Once Parker took the stage to accept the award, she gave credit to Burnett for her parents getting together, as they met auditioning for a local production of Once Upon a Mattress, and for fostering her love of acting. “30 years later, I would not have had the daunting privilege of playing Princess Winnifred and Broadway’s first revival, where Carol came as audience and was, as expected, gracious, generous, and oh so loving,” Parker gushed. “Carol was a northstar.”

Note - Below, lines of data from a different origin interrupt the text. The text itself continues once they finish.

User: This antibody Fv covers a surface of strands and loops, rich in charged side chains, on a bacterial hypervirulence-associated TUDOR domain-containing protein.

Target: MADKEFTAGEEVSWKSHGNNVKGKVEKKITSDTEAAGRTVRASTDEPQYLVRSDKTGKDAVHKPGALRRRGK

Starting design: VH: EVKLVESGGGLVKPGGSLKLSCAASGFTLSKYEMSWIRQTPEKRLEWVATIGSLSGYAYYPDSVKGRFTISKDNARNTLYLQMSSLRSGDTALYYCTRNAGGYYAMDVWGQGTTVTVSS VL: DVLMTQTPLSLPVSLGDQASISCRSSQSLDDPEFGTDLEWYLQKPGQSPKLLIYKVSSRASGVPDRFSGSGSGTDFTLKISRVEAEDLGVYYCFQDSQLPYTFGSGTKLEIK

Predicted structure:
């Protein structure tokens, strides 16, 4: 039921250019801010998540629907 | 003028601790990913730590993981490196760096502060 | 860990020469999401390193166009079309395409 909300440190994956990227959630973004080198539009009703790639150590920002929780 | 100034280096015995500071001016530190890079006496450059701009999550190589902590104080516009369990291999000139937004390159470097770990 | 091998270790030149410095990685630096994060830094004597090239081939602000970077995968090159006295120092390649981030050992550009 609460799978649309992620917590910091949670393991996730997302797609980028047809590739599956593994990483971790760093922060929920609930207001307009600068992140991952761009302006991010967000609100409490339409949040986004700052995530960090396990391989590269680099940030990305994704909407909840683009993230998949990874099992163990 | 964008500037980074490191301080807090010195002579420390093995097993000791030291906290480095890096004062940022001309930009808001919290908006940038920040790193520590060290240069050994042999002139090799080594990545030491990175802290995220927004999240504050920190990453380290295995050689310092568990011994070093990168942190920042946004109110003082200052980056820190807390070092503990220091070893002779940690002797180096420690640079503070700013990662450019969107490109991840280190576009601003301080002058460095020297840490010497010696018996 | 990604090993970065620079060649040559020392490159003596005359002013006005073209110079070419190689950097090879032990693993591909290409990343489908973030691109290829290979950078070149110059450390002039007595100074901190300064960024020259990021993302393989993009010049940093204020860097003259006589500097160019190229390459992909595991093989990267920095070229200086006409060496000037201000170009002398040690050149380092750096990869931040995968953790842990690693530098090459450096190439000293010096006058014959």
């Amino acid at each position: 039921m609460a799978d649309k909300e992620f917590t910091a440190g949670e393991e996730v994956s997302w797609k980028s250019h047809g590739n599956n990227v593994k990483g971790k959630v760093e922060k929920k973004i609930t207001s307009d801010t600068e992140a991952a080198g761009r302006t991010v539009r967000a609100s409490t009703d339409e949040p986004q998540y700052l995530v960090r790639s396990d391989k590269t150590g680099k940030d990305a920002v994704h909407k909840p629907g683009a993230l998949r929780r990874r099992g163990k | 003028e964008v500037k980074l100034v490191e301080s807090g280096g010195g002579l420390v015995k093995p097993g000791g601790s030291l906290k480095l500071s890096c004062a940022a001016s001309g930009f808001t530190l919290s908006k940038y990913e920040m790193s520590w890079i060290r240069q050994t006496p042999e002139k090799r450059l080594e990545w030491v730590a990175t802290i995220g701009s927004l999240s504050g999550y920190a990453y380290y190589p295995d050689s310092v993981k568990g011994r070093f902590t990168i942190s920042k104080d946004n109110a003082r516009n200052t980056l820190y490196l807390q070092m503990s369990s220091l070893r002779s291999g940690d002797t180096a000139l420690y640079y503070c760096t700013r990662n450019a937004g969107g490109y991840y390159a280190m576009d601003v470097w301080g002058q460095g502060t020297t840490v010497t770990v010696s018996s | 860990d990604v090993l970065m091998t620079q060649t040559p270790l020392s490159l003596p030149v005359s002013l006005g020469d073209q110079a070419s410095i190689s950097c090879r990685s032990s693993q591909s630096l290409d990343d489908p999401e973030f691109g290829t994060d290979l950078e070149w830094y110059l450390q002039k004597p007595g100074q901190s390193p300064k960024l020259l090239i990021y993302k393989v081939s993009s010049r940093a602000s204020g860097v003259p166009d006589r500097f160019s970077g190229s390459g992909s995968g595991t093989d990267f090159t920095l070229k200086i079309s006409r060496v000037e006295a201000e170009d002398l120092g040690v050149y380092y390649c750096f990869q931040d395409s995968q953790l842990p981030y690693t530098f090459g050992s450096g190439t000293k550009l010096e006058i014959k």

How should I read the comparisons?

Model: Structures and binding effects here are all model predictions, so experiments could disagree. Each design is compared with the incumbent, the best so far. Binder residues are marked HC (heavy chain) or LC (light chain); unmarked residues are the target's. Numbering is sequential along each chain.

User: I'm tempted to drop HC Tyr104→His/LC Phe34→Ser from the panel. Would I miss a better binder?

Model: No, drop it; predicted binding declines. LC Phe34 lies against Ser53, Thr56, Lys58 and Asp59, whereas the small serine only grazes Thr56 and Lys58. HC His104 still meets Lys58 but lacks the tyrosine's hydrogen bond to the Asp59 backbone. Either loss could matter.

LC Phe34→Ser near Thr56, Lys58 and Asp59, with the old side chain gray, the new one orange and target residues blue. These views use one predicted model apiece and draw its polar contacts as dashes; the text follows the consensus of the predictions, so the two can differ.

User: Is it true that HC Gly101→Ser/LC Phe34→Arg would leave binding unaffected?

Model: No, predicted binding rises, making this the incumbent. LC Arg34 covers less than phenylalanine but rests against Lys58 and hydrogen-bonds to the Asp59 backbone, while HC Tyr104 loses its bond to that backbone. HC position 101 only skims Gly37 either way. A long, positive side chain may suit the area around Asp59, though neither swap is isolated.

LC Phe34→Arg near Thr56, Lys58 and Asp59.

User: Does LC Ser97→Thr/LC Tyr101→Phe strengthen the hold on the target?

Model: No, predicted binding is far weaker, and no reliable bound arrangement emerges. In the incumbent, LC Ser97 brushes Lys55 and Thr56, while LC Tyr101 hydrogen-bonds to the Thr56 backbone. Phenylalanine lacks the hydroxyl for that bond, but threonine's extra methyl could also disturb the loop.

Helen Mirren is a bad ass, per Harrison Ford
For Dame Helen Mirren’s Cecil B. DeMille award, her on-screen husband, Harrison Ford, says the word that comes to his mind when thinking of Mirren isn’t dame, it’s “badass.” “And when she goes full badass, it is awesome to watch,” he adds. Viola Davis was next up to say a few words for the honoree. “Dame Helen Mirren, you always find a way in. Stealthily, fearlessly, quietly, boldly, with grace, seemingly with ease, and suddenly we witness with who we came to observe and we are astonished at how like us they are,” Davis beautifully shared. “Helen, you are an alchemist to the highest degree. Your artistry reminds us that no queen, prime minister, sleuth, writer, philosopher can escape the beautiful position of being human. Without wonder and insight, acting becomes a trade.”
As Mirren began her speech, she spoke of the honor of having “two large balls,” referring to the Globes statue, and how it felt accepting an award for her life’s work. She shared, “The DeMille Award was described to me as a career recognition, but I prefer to think of it as a life lived, a life survived, a life enjoyed, a life sweated and a life carried on, hopefully. And given that hope, I prefer to think of this as an ongoing reflection of my career, rather than a eulogy; I’m not writing my own eulogy. Although I have to say, if this were my memorial, looking out at this audience, I’m absolutely thrilled who showed up for me, and I am making a list of the no-show.”